Mother rubs her flawless skin, then rubs her big belly. Blessed with a girl child, she whispers.
Mother ties the last pink bow on a head of pompoms, seeing herself in the eyes of the girl she birthed. Heart swells with pride.
Mother says go play outside, I have guests, child.
Mother says don’t be so loud, you are a girl, child.
Mother says don’t play outside, supper needs cooking and the dishes will not make themselves clean.
Mother says get on your knees and practice humility not knowing that those hours spent on my knees prepare me for a different sort of humiliation.
Mother says keep your legs shut girl, don’t let the air in. For once the air gets in, you’re open for another kind of sin.
Mother says close your eyes when you pray child, or the demons you are exorcising will call their friends and they will dance in you as they did in Legion.
Mother says wipe your face, Jezebel. Don’t you know that your red lips will help you steal the heads from many households? And the heavens will not hear you when you pray for forgiveness because your prayers will be trapped by the chain of men who watch your mouth move when you smile and strip you as giggles escape your throat.
Mother says hide your breasts beneath looseness. Don’t you know that there is more than food at their tips? There are things that those on their way to hell beg for as their last earthly indulgence.
Mother grunts and swallows her pain when I offer her ice for the bruises on her face. Be obedient my child, or you will be at odds with your husband. No good wife will have to skip church on Sunday to hide the evidence of her transgressions from her peers.
Mother says lower your gaze, girl, and calls my eyes wanton. The windows to the soul she ignores as she metes out punishment for curiosity described as impetuosity.

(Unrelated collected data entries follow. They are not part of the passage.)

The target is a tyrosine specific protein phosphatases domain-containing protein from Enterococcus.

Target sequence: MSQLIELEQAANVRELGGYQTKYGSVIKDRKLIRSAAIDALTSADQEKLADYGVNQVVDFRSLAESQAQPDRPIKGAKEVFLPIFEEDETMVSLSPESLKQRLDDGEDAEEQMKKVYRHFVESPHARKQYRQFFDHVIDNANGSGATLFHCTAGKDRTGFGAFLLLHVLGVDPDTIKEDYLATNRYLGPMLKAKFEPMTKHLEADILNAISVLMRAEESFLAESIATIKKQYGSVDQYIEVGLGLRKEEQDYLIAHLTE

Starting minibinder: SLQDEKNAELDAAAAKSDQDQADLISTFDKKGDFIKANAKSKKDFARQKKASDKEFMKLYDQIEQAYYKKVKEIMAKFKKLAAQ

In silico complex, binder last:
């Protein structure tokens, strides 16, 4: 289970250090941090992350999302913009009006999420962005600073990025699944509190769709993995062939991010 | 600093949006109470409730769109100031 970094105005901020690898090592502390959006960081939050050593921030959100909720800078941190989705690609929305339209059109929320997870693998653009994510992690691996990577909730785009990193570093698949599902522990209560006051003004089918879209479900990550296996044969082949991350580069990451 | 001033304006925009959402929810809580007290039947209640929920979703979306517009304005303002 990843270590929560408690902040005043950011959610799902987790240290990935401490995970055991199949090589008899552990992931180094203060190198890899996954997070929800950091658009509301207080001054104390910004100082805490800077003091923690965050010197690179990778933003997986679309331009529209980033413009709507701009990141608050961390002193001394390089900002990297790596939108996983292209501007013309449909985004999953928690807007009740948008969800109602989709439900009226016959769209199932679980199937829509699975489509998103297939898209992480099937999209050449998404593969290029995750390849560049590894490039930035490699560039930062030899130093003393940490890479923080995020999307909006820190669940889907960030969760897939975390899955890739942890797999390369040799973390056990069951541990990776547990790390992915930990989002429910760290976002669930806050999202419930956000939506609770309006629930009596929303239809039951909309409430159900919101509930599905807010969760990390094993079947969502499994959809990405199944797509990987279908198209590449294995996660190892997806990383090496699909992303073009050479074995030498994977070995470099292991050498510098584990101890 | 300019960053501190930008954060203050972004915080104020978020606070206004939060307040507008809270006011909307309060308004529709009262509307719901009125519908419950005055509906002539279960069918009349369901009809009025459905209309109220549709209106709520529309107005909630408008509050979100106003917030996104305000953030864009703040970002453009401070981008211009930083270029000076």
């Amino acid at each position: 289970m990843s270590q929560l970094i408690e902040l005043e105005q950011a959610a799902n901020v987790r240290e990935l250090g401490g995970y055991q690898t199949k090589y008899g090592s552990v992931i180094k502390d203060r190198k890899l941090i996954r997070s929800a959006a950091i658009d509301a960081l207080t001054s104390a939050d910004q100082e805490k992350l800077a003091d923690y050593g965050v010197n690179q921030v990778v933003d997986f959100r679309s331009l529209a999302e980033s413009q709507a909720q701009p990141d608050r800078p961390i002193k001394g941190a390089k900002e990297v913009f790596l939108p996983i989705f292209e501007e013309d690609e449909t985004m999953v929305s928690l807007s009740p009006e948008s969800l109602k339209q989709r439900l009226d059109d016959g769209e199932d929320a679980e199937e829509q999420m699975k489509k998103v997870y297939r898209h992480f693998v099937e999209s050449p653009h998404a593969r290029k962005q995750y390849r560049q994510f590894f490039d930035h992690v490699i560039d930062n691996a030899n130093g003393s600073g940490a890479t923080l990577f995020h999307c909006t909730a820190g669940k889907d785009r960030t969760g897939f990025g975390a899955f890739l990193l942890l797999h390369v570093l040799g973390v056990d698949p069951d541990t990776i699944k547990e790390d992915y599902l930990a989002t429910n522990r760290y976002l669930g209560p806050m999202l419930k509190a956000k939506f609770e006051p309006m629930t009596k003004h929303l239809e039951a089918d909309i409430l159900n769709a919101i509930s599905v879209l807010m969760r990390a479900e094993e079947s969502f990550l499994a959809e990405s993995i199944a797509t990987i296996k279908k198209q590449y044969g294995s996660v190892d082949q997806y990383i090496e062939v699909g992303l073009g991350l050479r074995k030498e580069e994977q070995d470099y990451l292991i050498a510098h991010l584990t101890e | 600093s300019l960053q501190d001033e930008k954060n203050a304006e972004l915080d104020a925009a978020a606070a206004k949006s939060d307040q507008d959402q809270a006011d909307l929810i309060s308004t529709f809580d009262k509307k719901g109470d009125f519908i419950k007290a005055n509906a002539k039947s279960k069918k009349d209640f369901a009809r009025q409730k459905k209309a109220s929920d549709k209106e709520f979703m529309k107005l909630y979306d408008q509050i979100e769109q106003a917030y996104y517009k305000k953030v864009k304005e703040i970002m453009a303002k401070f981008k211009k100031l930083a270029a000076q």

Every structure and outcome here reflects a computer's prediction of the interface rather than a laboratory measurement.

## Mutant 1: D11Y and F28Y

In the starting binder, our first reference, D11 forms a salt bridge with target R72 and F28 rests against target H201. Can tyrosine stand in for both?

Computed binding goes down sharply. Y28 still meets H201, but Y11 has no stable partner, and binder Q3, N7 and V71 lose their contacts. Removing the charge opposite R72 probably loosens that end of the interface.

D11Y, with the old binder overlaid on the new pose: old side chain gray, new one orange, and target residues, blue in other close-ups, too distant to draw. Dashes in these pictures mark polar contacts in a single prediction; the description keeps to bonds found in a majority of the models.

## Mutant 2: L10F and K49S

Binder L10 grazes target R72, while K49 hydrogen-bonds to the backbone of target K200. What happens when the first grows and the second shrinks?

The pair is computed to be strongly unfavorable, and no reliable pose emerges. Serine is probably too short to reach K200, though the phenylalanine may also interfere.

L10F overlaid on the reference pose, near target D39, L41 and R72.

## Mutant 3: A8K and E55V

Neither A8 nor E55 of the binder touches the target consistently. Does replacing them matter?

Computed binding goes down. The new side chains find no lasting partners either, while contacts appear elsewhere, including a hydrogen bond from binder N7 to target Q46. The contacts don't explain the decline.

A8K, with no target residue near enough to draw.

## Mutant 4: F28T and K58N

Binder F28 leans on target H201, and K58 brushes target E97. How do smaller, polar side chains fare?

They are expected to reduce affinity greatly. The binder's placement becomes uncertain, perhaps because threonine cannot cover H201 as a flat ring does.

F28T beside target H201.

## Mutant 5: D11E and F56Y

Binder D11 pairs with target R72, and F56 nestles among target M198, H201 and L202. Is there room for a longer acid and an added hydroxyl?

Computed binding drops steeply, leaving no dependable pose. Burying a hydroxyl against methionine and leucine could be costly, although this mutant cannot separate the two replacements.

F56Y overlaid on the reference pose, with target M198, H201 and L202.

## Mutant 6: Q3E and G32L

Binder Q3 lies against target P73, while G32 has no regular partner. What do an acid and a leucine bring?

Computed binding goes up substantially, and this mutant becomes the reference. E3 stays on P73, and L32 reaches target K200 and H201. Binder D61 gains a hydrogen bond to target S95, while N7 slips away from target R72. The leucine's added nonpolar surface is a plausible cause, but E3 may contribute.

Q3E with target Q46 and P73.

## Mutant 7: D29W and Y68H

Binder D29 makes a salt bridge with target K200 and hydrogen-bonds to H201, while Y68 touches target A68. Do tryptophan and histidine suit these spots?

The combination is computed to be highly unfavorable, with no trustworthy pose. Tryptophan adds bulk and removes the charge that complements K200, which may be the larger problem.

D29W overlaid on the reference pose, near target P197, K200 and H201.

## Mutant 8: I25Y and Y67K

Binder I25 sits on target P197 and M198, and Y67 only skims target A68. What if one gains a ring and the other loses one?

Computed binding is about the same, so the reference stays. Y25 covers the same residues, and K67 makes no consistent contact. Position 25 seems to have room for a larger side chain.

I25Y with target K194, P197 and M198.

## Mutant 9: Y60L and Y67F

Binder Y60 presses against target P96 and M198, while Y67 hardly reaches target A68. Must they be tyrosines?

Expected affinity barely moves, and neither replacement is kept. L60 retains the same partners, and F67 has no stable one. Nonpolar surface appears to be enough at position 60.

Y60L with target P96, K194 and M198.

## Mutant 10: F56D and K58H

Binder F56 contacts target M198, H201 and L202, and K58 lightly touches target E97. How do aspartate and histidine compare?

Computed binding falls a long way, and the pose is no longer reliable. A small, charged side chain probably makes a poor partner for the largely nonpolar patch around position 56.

Mother slaps my belly and warns of children than are caught like balls from loitering with the neighbour boys on street corners after dark. Or at high noon.
Mother pulls at the hair on my head as she chops off the locks one by one, to punish me for letters from strangers who imagine what the softness in the middle feels like. And cries tears when she stares at the mirror to find that she has only made me more of a prize for those with wandering hands and eyes.

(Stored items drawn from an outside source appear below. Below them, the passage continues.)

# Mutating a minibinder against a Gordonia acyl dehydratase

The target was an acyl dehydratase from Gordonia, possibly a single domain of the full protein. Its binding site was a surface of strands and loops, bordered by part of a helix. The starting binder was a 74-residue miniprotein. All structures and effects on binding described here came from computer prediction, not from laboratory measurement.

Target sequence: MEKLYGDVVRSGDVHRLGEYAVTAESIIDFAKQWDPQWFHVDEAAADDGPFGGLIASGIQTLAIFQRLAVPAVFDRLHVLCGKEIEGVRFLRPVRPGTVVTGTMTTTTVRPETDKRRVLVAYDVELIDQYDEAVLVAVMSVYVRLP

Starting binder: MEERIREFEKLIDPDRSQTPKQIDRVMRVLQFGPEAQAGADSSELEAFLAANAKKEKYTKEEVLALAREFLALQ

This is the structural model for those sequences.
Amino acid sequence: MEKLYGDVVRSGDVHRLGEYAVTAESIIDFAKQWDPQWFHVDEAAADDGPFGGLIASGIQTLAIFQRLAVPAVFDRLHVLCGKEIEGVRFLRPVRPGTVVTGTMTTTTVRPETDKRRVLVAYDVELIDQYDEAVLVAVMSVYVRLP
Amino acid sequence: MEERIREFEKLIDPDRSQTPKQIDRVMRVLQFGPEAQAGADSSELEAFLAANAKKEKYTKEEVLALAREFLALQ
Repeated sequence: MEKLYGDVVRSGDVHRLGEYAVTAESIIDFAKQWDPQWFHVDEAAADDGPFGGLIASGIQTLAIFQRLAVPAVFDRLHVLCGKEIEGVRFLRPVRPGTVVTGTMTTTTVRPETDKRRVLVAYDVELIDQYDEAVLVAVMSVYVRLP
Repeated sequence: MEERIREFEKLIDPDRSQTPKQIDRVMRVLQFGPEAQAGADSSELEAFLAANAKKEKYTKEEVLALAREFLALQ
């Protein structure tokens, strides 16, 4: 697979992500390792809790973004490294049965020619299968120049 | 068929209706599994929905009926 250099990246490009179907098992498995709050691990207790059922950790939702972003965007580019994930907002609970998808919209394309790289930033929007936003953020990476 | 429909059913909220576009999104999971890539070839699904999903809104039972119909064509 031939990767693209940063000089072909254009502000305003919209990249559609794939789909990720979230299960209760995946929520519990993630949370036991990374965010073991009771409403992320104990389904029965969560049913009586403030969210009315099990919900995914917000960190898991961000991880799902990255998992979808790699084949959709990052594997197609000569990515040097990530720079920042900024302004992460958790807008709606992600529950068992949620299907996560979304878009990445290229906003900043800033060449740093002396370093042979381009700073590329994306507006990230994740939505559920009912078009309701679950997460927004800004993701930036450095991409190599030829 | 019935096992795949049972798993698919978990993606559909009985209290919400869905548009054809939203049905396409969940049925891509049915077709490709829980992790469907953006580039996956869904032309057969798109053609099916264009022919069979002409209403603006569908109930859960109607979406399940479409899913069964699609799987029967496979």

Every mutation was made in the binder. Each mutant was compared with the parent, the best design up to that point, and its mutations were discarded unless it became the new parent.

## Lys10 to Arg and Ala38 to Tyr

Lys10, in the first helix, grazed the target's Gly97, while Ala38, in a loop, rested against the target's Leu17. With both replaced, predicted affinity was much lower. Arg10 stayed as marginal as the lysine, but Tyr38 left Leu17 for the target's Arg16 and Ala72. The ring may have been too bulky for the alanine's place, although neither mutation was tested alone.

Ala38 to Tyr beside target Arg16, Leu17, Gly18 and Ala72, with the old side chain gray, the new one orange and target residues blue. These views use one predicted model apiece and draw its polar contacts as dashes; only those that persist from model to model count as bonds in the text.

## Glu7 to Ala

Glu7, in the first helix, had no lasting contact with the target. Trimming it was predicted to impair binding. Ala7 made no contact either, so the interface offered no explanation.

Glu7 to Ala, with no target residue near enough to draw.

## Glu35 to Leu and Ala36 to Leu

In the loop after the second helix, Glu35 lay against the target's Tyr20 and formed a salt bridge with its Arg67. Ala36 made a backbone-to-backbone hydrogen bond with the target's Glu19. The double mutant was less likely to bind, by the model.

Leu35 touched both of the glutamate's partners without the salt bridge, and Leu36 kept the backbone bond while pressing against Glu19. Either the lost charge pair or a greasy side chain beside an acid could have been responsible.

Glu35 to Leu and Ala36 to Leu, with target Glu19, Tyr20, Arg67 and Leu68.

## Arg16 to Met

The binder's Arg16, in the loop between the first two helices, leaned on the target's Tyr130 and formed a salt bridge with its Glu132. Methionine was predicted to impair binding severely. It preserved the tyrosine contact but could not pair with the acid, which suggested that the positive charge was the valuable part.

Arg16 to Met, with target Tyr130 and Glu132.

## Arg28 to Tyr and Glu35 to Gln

Mother mutters about patience and resilience being the foundations of marriage and sends me back for the ninth time, after pressing frozen water to my face and drying my eyes. How the tables have turned.
Mother weeps the loudest as they peer in at my lifeless body dressed in respectability and his relatives are nowhere to be found. She plays the strains of regret over and over in her heart as the product of her hands and mouth and body is lowered into the ground.
These days Mother washes and cares for the babies who ask often, after their mother. She tells them stories of when she danced outside and wore lipstick and held her head high.